A coupled experimental and computational approach to quantify deleterious hemodynamics, vascular alterations, and mechanisms of long-term morbidity in response to aortic coarctation.

INTRODUCTION: Coarctation of the aorta (CoA) is associated with morbidity despite treatment. Although mechanisms remain elusive, abnormal hemodynamics and vascular biomechanics are implicated. We present a novel approach that facilitates quantification of coarctation-induced mechanical alterations and their impact on vascular structure and function, without genetic or confounding factors. METHODS: Rabbits underwent thoracic CoA at 10weeks of age (~9 human years) to induce a 20mmHg blood pressure (BP) gradient using permanent or dissolvable suture thereby replicating untreated and corrected CoA. Computational fluid dynamics (CFD) was performed using imaging and BP data at 32weeks to quantify velocity, strain and wall shear stress (WSS) for comparison to vascular structure and function as revealed by histology and myograph results. RESULTS: Systolic and mean BP was elevated in CoA compared to corrected and control rabbits leading to vascular thickening, disorganization and endothelial dysfunction proximally and distally. Corrected rabbits had less severe medial thickening, endothelial dysfunction, and stiffening limited to the proximal region despite 12weeks of normal BP (~4 human years) after the suture dissolved. WSS was elevated distally for CoA rabbits, but reduced for corrected rabbits. DISCUSSION: These findings are consistent with alterations in humans. We are now poised to investigate mechanical contributions to mechanisms of morbidity in CoA using these methods.

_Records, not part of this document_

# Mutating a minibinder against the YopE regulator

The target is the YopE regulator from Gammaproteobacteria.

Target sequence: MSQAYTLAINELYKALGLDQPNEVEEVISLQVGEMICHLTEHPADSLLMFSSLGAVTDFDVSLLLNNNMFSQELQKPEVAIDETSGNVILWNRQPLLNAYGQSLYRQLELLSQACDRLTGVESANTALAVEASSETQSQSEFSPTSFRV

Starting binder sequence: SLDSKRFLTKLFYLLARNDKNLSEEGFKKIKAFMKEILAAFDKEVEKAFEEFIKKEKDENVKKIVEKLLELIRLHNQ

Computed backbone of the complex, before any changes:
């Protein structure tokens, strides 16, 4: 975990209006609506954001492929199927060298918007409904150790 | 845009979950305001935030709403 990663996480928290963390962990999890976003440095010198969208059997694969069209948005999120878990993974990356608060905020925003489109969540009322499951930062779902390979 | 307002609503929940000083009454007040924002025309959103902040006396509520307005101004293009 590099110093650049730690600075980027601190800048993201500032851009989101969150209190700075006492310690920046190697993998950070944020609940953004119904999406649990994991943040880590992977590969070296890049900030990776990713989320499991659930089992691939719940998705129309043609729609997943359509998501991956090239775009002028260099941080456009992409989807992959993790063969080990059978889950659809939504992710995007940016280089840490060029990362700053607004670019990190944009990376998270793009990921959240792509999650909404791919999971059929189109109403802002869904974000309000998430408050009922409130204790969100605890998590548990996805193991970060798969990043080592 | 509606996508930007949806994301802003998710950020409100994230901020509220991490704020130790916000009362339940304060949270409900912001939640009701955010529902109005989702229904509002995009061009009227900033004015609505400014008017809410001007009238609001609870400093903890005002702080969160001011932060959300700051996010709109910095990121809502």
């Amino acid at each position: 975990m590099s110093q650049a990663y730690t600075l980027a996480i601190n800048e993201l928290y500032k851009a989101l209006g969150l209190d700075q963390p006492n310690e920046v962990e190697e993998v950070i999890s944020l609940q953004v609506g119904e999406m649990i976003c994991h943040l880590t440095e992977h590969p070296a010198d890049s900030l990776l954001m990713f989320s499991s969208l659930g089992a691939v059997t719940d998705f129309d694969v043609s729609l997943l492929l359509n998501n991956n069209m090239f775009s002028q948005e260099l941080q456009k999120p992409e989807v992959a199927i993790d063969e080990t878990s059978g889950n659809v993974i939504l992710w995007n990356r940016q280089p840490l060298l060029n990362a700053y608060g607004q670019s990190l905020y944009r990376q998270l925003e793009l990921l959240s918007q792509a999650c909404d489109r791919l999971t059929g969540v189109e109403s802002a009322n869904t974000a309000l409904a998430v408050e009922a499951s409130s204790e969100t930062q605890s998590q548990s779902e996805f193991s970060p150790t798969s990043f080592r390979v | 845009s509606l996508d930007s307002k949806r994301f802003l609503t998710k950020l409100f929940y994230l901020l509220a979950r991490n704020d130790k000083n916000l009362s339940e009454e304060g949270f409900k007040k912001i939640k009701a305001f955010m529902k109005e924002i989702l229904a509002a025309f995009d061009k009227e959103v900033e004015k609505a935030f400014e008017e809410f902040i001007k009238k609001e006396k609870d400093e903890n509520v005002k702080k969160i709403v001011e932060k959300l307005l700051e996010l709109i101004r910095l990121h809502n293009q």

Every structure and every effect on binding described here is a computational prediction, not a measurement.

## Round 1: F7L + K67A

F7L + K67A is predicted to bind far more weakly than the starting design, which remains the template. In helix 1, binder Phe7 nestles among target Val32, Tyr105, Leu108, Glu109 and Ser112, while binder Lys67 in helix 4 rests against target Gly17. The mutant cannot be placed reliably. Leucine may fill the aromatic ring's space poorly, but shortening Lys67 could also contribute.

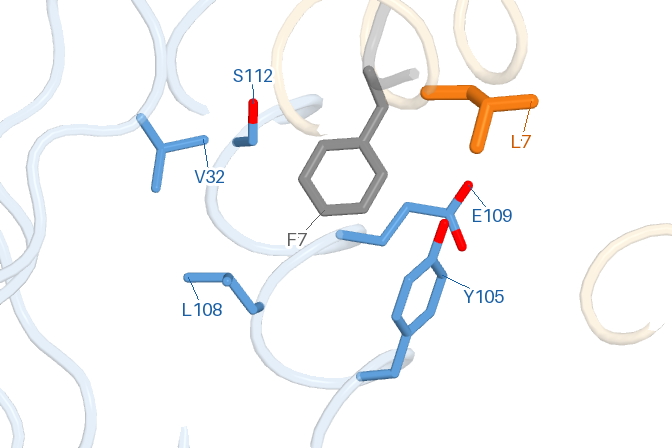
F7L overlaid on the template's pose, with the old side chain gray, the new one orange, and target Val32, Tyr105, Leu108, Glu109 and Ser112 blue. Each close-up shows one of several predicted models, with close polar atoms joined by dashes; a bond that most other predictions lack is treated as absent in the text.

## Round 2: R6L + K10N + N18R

Computational simulations demonstrate altered wall shear stress in aortic coarctation patients treated by resection with end-to-end anastomosis.

BACKGROUND: Atherosclerotic plaque in the descending thoracic aorta (dAo) is related to altered wall shear stress (WSS) for normal patients. Resection with end-to-end anastomosis (RWEA) is the gold standard for coarctation of the aorta (CoA) repair, but may lead to altered WSS indices that contribute to morbidity. METHODS: Computational fluid dynamics (CFD) models were created from imaging and blood pressure data for control subjects and age- and gender-matched CoA patients treated by RWEA (four males, two females, 15 ± 8 years). CFD analysis incorporated downstream vascular resistance and compliance to generate blood flow velocity, time-averaged WSS (TAWSS), and oscillatory shear index (OSI) results. These indices were quantified longitudinally and circumferentially in the dAo, and several visualization methods were used to highlight regions of potential hemodynamic susceptibility. RESULTS: The total dAo area exposed to subnormal TAWSS and OSI was similar between groups, but several statistically significant local differences were revealed. Control subjects experienced left-handed rotating patterns of TAWSS and OSI down the dAo. TAWSS was elevated in CoA patients near the site of residual narrowings and OSI was elevated distally, particularly along the left dAo wall. Differences in WSS indices between groups were negligible more than 5 dAo diameters distal to the aortic arch. CONCLUSIONS: Localized differences in WSS indices within the dAo of CoA patients treated by RWEA suggest that plaque may form in unique locations influenced by the surgical repair. These regions can be visualized in familiar and intuitive ways allowing clinicians to track their contribution to morbidity in longitudinal studies.